Includes a wide range of analyses out-of-the-box, such as burndown statistics, couples detection with Tensorflow embeddings, and sentiment analysis, demonstrated with examples like torvalds/linux and tensorflow/tensorflow in the README.
Features a Directed Acyclic Graph (DAG) of analysis tasks and a plugin system, allowing users to extend or customize analyses, as detailed in the PLUGINS.md documentation.
Supports combining results from multiple repositories via 'hercules combine' and offers caching mechanisms to speed up repeated analyses on the same repository, enhancing organizational insights and efficiency.

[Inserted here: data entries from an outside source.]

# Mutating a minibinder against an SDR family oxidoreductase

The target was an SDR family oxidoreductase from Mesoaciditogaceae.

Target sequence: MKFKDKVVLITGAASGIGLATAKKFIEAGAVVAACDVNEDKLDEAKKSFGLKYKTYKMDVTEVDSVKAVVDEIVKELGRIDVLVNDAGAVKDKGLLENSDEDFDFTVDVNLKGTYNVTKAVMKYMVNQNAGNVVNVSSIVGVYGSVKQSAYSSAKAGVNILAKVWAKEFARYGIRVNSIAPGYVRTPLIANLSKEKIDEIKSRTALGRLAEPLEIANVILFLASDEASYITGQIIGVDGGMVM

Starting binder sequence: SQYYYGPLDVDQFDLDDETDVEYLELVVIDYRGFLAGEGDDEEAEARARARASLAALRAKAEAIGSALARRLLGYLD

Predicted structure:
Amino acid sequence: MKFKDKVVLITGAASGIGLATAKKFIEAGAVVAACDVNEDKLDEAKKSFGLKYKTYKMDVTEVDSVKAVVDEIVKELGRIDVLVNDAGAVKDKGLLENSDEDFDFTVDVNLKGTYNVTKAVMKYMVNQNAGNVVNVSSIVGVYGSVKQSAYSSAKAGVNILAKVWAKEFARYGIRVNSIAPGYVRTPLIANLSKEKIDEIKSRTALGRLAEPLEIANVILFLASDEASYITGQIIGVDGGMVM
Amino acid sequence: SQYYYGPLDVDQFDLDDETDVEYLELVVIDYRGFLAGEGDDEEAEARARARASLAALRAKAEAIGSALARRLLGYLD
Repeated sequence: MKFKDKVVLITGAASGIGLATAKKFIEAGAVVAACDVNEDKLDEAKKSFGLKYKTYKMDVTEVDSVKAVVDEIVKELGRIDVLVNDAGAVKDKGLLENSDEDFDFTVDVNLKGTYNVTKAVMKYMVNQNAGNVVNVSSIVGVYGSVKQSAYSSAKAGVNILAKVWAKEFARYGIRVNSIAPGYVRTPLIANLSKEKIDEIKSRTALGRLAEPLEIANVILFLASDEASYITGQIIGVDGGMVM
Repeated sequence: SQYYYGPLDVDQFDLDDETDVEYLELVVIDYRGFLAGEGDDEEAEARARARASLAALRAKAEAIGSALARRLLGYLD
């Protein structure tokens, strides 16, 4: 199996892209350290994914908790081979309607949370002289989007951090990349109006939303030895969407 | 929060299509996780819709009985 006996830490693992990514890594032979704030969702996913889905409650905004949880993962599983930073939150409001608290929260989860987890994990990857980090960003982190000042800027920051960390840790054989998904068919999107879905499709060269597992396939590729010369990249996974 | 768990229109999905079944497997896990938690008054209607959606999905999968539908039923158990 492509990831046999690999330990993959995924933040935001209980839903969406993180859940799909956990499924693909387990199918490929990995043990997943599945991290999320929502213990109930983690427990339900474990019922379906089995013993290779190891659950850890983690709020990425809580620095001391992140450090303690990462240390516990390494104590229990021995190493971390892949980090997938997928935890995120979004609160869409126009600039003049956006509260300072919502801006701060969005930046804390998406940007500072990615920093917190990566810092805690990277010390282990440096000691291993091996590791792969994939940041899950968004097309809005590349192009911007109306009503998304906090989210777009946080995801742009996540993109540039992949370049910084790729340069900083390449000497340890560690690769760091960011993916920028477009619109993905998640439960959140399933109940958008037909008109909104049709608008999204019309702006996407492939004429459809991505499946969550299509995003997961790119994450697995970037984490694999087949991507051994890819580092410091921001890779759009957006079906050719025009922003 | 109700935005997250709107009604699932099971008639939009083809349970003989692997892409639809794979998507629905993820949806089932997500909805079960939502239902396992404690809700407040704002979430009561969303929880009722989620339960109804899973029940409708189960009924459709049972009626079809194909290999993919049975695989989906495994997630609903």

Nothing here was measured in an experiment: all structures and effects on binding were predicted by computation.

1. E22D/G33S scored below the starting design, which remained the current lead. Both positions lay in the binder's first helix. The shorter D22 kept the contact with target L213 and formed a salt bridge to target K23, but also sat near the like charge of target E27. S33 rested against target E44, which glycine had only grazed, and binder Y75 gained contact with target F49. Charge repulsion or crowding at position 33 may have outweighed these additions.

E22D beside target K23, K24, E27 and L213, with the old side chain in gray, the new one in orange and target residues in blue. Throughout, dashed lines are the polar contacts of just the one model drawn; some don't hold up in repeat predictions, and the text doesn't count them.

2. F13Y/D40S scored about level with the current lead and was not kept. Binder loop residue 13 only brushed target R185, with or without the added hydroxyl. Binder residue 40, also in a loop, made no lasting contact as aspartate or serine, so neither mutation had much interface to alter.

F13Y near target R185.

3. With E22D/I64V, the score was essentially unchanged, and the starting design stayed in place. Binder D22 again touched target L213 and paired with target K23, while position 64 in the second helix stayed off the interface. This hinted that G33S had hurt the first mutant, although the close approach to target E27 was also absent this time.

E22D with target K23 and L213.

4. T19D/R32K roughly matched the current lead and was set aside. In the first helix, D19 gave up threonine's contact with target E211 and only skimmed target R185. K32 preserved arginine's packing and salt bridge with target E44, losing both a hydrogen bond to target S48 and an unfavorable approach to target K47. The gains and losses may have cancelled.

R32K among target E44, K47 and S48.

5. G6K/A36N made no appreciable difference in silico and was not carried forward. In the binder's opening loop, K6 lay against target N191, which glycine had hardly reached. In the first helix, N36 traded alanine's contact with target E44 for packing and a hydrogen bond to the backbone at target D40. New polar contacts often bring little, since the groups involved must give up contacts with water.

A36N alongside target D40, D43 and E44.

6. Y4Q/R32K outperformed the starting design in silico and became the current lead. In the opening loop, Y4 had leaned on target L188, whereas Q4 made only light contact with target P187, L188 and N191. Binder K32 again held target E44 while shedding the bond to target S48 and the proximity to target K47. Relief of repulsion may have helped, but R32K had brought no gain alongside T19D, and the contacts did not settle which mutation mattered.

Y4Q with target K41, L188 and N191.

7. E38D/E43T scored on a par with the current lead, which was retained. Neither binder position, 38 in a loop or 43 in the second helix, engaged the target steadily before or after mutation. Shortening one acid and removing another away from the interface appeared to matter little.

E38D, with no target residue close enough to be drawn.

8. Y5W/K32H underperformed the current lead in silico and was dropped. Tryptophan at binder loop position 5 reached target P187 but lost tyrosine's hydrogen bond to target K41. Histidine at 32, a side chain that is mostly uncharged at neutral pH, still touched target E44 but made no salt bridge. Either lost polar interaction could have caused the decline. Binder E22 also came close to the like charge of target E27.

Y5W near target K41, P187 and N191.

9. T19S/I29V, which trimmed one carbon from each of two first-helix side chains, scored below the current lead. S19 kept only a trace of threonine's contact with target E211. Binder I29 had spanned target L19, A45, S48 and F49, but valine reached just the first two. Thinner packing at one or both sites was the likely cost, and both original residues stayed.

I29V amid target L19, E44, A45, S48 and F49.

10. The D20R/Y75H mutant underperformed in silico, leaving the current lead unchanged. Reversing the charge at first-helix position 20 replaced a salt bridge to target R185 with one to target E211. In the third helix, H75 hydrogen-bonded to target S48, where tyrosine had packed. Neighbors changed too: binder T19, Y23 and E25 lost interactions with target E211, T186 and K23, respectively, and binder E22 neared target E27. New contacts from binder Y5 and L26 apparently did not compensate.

Requires installation of Go, protoc, Python, and Tensorflow for full functionality, with build instructions noting tags like 'tensorflow' for sentiment analysis, making initial configuration cumbersome.
Admits out-of-memory errors in burndown analysis for big, branch-heavy repositories, requiring workarounds like hibernation modes or '--first-parent' flags, which can limit accuracy or convenience.
YAML output parsing can be slow and memory-heavy (e.g., 1.5 GB for Linux kernel), forcing users to switch to Protocol Buffers format for better performance, as warned in the Caveats section.
Depends on Babelfish for UAST parsing in structural hotness analysis, which the roadmap notes is abandoned and needs replacement, potentially affecting long-term maintenance and feature reliability.